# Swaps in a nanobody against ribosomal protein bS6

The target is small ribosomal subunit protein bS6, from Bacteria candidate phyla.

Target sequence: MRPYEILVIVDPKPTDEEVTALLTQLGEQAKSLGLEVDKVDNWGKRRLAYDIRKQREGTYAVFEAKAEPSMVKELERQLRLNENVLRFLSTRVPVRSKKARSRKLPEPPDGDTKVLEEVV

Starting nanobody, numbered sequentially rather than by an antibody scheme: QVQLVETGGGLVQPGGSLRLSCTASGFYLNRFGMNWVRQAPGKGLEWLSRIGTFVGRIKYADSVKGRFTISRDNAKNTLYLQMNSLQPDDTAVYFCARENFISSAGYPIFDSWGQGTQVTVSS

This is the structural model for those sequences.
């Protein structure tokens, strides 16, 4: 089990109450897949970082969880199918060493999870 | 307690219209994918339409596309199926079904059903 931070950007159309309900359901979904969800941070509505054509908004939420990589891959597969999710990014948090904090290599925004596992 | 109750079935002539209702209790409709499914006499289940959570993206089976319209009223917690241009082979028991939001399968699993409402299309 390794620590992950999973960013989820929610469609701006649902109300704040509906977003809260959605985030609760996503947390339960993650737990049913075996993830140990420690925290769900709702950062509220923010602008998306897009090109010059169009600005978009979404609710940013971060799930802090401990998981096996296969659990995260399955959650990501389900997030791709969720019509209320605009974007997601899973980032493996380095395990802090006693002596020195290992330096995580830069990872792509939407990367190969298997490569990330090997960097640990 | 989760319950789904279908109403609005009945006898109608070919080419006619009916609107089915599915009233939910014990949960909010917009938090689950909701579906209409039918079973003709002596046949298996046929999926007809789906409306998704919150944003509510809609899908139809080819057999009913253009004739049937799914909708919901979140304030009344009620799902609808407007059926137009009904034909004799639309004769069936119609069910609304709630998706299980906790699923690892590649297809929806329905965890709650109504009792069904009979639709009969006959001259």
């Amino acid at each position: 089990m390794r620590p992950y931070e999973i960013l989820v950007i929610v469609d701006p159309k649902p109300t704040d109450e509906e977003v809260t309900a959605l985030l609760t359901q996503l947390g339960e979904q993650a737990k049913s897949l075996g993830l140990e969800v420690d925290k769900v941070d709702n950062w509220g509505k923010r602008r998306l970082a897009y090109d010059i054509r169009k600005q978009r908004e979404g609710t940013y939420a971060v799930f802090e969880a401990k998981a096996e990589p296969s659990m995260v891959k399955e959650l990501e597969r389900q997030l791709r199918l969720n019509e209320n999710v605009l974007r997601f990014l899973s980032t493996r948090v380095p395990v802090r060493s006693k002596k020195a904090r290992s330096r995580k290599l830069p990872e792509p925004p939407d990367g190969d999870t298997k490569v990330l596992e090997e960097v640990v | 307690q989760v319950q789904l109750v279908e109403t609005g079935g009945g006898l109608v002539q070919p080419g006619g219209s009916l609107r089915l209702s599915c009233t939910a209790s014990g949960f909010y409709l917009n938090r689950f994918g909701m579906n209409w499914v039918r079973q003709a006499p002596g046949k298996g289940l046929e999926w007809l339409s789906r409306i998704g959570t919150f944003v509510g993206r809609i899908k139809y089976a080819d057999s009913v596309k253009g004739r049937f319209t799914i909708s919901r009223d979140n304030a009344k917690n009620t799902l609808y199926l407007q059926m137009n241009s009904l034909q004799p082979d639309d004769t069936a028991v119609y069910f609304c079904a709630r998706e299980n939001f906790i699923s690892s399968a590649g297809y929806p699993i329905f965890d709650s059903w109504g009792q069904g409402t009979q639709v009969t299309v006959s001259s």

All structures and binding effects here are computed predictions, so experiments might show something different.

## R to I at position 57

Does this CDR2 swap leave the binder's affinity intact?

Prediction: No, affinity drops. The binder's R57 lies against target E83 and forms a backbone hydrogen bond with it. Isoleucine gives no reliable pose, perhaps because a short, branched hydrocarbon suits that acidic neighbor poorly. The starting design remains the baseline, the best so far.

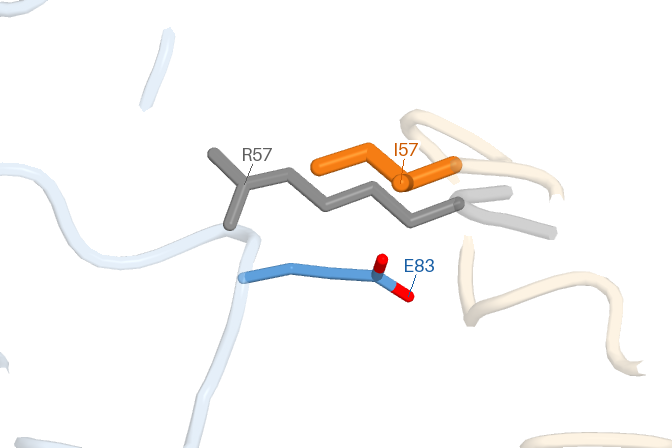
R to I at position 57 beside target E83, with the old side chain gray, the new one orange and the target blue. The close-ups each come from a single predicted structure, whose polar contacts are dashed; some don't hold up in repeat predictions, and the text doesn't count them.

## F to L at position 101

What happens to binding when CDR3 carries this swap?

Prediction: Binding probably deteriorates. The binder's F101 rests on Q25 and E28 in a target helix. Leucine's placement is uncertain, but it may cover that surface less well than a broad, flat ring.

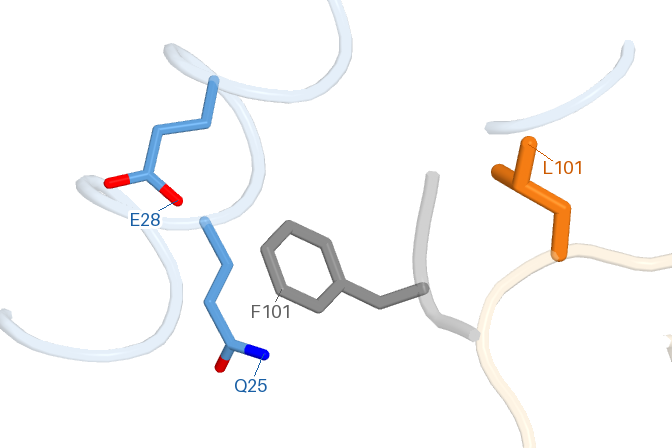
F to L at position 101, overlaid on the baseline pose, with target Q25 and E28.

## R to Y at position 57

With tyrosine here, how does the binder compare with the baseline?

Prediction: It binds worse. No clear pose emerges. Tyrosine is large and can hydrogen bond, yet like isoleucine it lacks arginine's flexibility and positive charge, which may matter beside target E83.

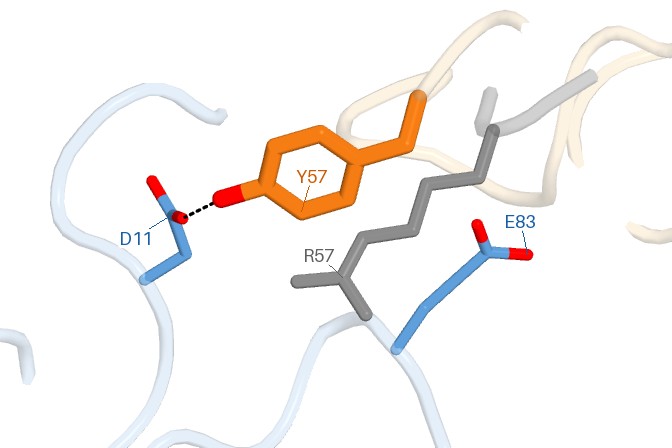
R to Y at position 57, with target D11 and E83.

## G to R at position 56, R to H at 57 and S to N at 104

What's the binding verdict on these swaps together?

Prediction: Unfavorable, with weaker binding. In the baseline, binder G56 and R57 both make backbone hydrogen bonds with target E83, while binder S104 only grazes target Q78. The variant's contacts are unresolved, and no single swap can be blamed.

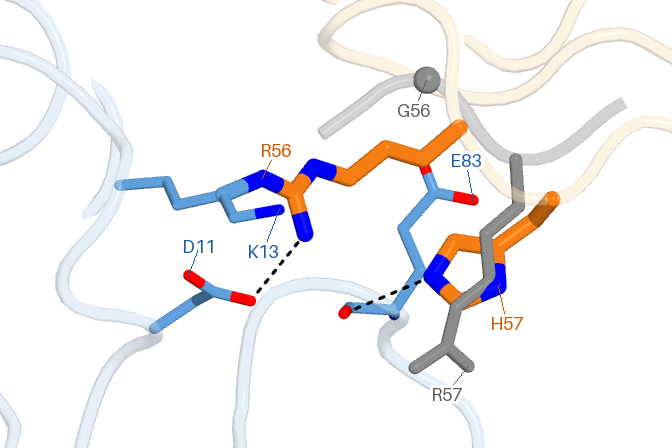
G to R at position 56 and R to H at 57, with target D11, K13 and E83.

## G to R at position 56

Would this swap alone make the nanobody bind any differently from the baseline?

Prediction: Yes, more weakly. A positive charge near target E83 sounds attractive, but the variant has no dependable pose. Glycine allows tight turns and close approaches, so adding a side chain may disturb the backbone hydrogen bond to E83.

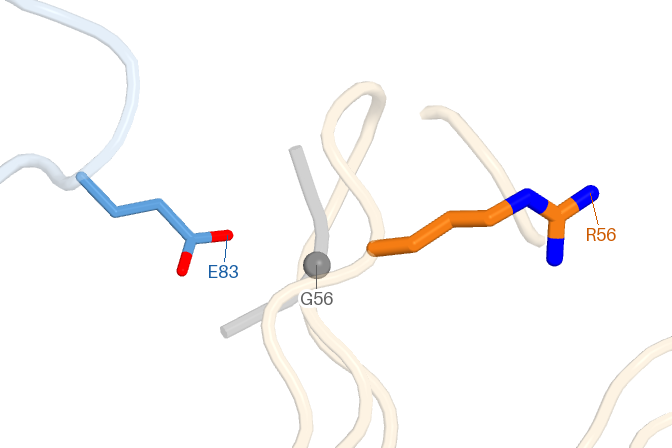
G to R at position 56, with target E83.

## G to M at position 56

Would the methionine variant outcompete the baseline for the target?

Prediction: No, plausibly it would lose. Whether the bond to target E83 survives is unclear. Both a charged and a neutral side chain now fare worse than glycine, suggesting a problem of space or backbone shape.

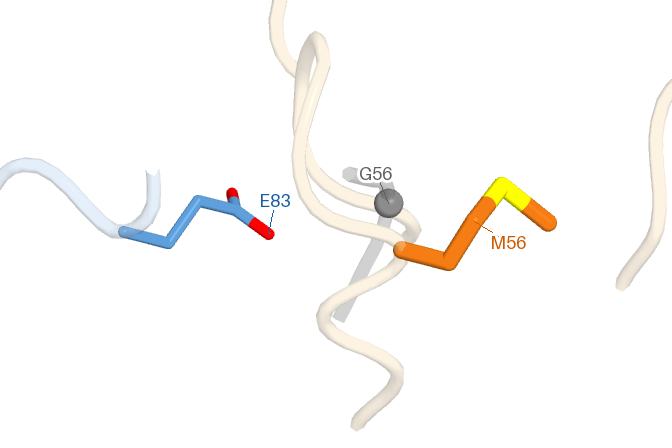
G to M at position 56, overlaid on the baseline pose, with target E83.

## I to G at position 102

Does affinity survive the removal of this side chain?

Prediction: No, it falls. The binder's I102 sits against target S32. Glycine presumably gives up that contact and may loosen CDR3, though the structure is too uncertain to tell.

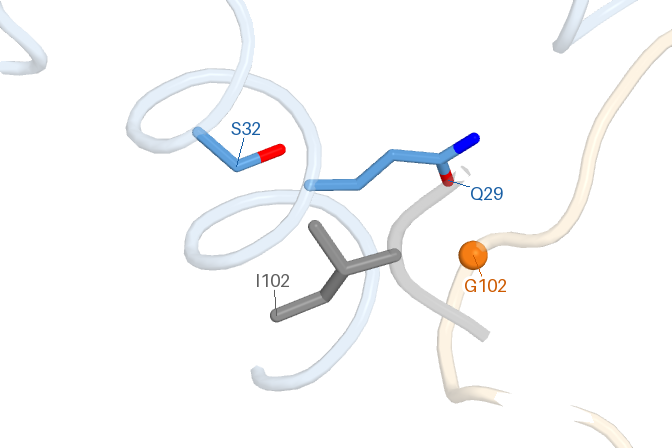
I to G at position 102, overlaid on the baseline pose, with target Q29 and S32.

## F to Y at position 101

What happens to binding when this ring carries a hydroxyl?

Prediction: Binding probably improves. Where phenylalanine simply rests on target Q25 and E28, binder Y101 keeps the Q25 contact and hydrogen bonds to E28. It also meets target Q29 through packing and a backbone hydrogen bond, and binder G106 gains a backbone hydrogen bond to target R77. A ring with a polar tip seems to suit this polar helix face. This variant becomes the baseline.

——

* **Problem requirements**
Look through the entries for lines containing the word "ribosomal" and return each one.

* **Solution for this task**
# Swaps in a nanobody against ribosomal protein bS6
The target is small ribosomal subunit protein bS6, from Bacteria candidate phyla.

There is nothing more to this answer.